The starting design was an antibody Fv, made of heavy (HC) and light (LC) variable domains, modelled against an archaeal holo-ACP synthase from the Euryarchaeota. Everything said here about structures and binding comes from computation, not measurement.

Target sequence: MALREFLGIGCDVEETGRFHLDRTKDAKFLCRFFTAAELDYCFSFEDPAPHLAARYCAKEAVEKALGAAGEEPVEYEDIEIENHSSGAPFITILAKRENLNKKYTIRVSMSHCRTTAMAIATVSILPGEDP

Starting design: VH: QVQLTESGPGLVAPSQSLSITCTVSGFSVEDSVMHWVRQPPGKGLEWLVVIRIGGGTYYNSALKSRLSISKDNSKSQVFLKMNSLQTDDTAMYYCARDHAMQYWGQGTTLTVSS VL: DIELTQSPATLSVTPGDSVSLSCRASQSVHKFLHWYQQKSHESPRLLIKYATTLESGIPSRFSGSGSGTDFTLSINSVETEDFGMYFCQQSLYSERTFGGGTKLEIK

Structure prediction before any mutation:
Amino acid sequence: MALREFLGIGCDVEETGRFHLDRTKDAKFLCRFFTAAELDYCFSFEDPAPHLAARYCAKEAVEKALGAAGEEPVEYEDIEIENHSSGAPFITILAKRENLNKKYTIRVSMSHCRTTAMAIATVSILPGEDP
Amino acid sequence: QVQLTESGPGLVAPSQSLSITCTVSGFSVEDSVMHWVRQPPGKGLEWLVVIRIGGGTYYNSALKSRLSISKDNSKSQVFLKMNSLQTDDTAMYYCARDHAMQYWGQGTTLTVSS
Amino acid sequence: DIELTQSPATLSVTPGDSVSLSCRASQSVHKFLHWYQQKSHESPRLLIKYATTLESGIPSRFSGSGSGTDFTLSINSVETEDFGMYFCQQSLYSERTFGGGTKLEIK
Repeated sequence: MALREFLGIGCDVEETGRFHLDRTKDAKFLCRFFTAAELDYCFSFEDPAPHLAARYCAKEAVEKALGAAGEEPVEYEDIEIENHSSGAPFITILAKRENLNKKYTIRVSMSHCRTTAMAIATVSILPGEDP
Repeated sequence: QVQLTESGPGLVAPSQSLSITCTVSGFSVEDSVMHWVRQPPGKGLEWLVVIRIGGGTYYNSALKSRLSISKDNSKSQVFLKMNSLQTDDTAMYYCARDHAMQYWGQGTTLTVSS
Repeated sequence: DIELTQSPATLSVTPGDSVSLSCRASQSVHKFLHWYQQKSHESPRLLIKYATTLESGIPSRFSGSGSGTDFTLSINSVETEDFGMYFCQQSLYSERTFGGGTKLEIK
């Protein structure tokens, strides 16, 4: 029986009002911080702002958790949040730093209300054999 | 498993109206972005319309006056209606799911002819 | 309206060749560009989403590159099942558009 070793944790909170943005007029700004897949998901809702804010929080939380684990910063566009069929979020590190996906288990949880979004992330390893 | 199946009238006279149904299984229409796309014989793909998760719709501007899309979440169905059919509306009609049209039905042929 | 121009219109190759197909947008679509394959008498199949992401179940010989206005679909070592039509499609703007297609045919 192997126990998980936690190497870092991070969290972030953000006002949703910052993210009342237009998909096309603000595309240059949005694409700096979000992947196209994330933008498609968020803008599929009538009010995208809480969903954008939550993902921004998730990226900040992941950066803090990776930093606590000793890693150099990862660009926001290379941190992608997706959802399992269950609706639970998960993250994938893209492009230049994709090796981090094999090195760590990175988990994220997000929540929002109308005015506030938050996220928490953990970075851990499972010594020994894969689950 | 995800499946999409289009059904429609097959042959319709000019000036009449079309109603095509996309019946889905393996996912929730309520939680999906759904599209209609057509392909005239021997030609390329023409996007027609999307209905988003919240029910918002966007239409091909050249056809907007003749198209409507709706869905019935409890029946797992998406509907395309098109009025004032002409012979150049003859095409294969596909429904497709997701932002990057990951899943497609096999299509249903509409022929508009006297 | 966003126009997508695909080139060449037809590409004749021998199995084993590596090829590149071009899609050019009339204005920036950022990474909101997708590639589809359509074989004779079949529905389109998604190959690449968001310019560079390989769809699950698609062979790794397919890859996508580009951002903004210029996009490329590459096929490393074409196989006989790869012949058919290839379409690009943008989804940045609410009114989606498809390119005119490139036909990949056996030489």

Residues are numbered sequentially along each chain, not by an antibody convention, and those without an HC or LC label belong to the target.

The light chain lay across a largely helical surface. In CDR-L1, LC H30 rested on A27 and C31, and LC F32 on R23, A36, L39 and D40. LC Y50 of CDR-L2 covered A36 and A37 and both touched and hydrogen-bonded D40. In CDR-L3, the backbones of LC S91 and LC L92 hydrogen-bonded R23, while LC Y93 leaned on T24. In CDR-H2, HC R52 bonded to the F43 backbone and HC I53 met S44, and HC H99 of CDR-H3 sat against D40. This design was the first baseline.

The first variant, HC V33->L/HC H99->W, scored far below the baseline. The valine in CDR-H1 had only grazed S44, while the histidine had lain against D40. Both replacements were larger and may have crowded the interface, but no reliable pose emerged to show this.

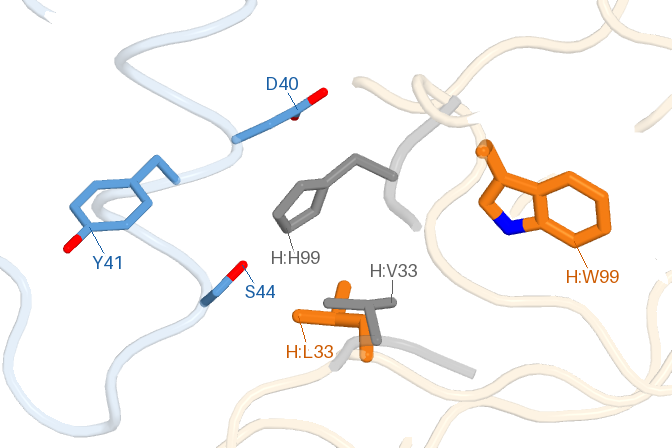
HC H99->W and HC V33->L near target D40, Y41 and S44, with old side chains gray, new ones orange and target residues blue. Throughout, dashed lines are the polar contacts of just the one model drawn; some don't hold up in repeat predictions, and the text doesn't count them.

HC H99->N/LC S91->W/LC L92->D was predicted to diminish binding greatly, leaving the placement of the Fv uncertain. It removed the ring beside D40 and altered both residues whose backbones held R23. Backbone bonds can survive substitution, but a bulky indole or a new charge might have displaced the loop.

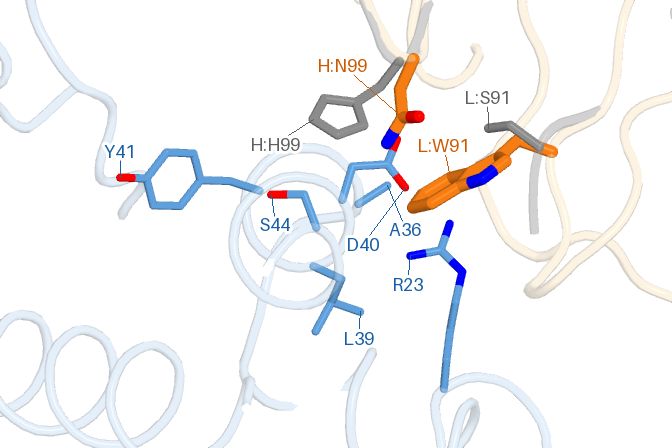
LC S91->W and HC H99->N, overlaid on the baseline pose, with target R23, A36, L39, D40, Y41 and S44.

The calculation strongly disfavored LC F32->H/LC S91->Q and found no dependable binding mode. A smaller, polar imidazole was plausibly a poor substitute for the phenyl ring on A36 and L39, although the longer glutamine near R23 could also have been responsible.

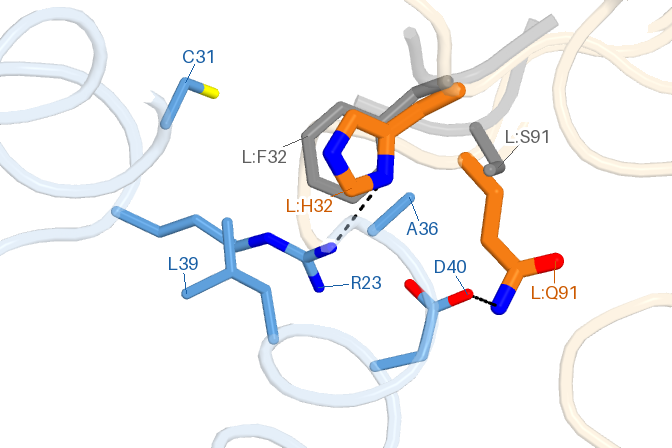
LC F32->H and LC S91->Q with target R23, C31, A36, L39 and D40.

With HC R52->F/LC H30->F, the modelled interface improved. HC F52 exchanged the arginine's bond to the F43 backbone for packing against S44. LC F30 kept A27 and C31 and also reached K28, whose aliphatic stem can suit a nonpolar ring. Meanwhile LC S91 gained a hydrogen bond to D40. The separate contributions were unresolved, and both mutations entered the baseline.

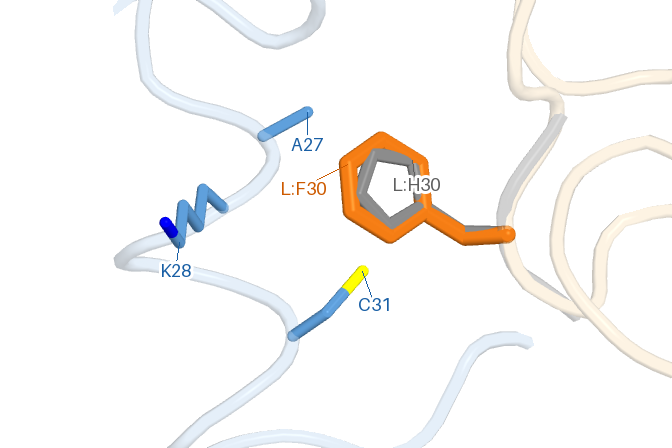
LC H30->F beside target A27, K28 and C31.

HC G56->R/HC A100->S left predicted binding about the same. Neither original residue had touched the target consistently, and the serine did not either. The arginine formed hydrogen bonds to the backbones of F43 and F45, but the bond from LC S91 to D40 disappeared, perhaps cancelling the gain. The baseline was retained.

□ □ □ □ □

▶ Assigned task: Give the records again exactly, pictures left out.

▶ Completed exercise:
The starting design was an antibody Fv, made of heavy (HC) and light (LC) variable domains, modelled against an archaeal holo-ACP synthase from the Euryarchaeota. Everything said here about structures and binding comes from computation, not measurement.

Target sequence: MALREFLGIGCDVEETGRFHLDRTKDAKFLCRFFTAAELDYCFSFEDPAPHLAARYCAKEAVEKALGAAGEEPVEYEDIEIENHSSGAPFITILAKRENLNKKYTIRVSMSHCRTTAMAIATVSILPGEDP

Starting design: VH: QVQLTESGPGLVAPSQSLSITCTVSGFSVEDSVMHWVRQPPGKGLEWLVVIRIGGGTYYNSALKSRLSISKDNSKSQVFLKMNSLQTDDTAMYYCARDHAMQYWGQGTTLTVSS VL: DIELTQSPATLSVTPGDSVSLSCRASQSVHKFLHWYQQKSHESPRLLIKYATTLESGIPSRFSGSGSGTDFTLSINSVETEDFGMYFCQQSLYSERTFGGGTKLEIK

Structure prediction before any mutation:
Amino acid sequence: MALREFLGIGCDVEETGRFHLDRTKDAKFLCRFFTAAELDYCFSFEDPAPHLAARYCAKEAVEKALGAAGEEPVEYEDIEIENHSSGAPFITILAKRENLNKKYTIRVSMSHCRTTAMAIATVSILPGEDP
Amino acid sequence: QVQLTESGPGLVAPSQSLSITCTVSGFSVEDSVMHWVRQPPGKGLEWLVVIRIGGGTYYNSALKSRLSISKDNSKSQVFLKMNSLQTDDTAMYYCARDHAMQYWGQGTTLTVSS
Amino acid sequence: DIELTQSPATLSVTPGDSVSLSCRASQSVHKFLHWYQQKSHESPRLLIKYATTLESGIPSRFSGSGSGTDFTLSINSVETEDFGMYFCQQSLYSERTFGGGTKLEIK
Repeated sequence: MALREFLGIGCDVEETGRFHLDRTKDAKFLCRFFTAAELDYCFSFEDPAPHLAARYCAKEAVEKALGAAGEEPVEYEDIEIENHSSGAPFITILAKRENLNKKYTIRVSMSHCRTTAMAIATVSILPGEDP
Repeated sequence: QVQLTESGPGLVAPSQSLSITCTVSGFSVEDSVMHWVRQPPGKGLEWLVVIRIGGGTYYNSALKSRLSISKDNSKSQVFLKMNSLQTDDTAMYYCARDHAMQYWGQGTTLTVSS
Repeated sequence: DIELTQSPATLSVTPGDSVSLSCRASQSVHKFLHWYQQKSHESPRLLIKYATTLESGIPSRFSGSGSGTDFTLSINSVETEDFGMYFCQQSLYSERTFGGGTKLEIK
């Protein structure tokens, strides 16, 4: 029986009002911080702002958790949040730093209300054999 | 498993109206972005319309006056209606799911002819 | 309206060749560009989403590159099942558009 070793944790909170943005007029700004897949998901809702804010929080939380684990910063566009069929979020590190996906288990949880979004992330390893 | 199946009238006279149904299984229409796309014989793909998760719709501007899309979440169905059919509306009609049209039905042929 | 121009219109190759197909947008679509394959008498199949992401179940010989206005679909070592039509499609703007297609045919 192997126990998980936690190497870092991070969290972030953000006002949703910052993210009342237009998909096309603000595309240059949005694409700096979000992947196209994330933008498609968020803008599929009538009010995208809480969903954008939550993902921004998730990226900040992941950066803090990776930093606590000793890693150099990862660009926001290379941190992608997706959802399992269950609706639970998960993250994938893209492009230049994709090796981090094999090195760590990175988990994220997000929540929002109308005015506030938050996220928490953990970075851990499972010594020994894969689950 | 995800499946999409289009059904429609097959042959319709000019000036009449079309109603095509996309019946889905393996996912929730309520939680999906759904599209209609057509392909005239021997030609390329023409996007027609999307209905988003919240029910918002966007239409091909050249056809907007003749198209409507709706869905019935409890029946797992998406509907395309098109009025004032002409012979150049003859095409294969596909429904497709997701932002990057990951899943497609096999299509249903509409022929508009006297 | 966003126009997508695909080139060449037809590409004749021998199995084993590596090829590149071009899609050019009339204005920036950022990474909101997708590639589809359509074989004779079949529905389109998604190959690449968001310019560079390989769809699950698609062979790794397919890859996508580009951002903004210029996009490329590459096929490393074409196989006989790869012949058919290839379409690009943008989804940045609410009114989606498809390119005119490139036909990949056996030489």

Residues are numbered sequentially along each chain, not by an antibody convention, and those without an HC or LC label belong to the target.

The light chain lay across a largely helical surface. In CDR-L1, LC H30 rested on A27 and C31, and LC F32 on R23, A36, L39 and D40. LC Y50 of CDR-L2 covered A36 and A37 and both touched and hydrogen-bonded D40. In CDR-L3, the backbones of LC S91 and LC L92 hydrogen-bonded R23, while LC Y93 leaned on T24. In CDR-H2, HC R52 bonded to the F43 backbone and HC I53 met S44, and HC H99 of CDR-H3 sat against D40. This design was the first baseline.

The first variant, HC V33->L/HC H99->W, scored far below the baseline. The valine in CDR-H1 had only grazed S44, while the histidine had lain against D40. Both replacements were larger and may have crowded the interface, but no reliable pose emerged to show this.

HC H99->W and HC V33->L near target D40, Y41 and S44, with old side chains gray, new ones orange and target residues blue. Throughout, dashed lines are the polar contacts of just the one model drawn; some don't hold up in repeat predictions, and the text doesn't count them.

HC H99->N/LC S91->W/LC L92->D was predicted to diminish binding greatly, leaving the placement of the Fv uncertain. It removed the ring beside D40 and altered both residues whose backbones held R23. Backbone bonds can survive substitution, but a bulky indole or a new charge might have displaced the loop.

LC S91->W and HC H99->N, overlaid on the baseline pose, with target R23, A36, L39, D40, Y41 and S44.

The calculation strongly disfavored LC F32->H/LC S91->Q and found no dependable binding mode. A smaller, polar imidazole was plausibly a poor substitute for the phenyl ring on A36 and L39, although the longer glutamine near R23 could also have been responsible.

LC F32->H and LC S91->Q with target R23, C31, A36, L39 and D40.

With HC R52->F/LC H30->F, the modelled interface improved. HC F52 exchanged the arginine's bond to the F43 backbone for packing against S44. LC F30 kept A27 and C31 and also reached K28, whose aliphatic stem can suit a nonpolar ring. Meanwhile LC S91 gained a hydrogen bond to D40. The separate contributions were unresolved, and both mutations entered the baseline.

LC H30->F beside target A27, K28 and C31.

HC G56->R/HC A100->S left predicted binding about the same. Neither original residue had touched the target consistently, and the serine did not either. The arginine formed hydrogen bonds to the backbones of F43 and F45, but the bond from LC S91 to D40 disappeared, perhaps cancelling the gain. The baseline was retained.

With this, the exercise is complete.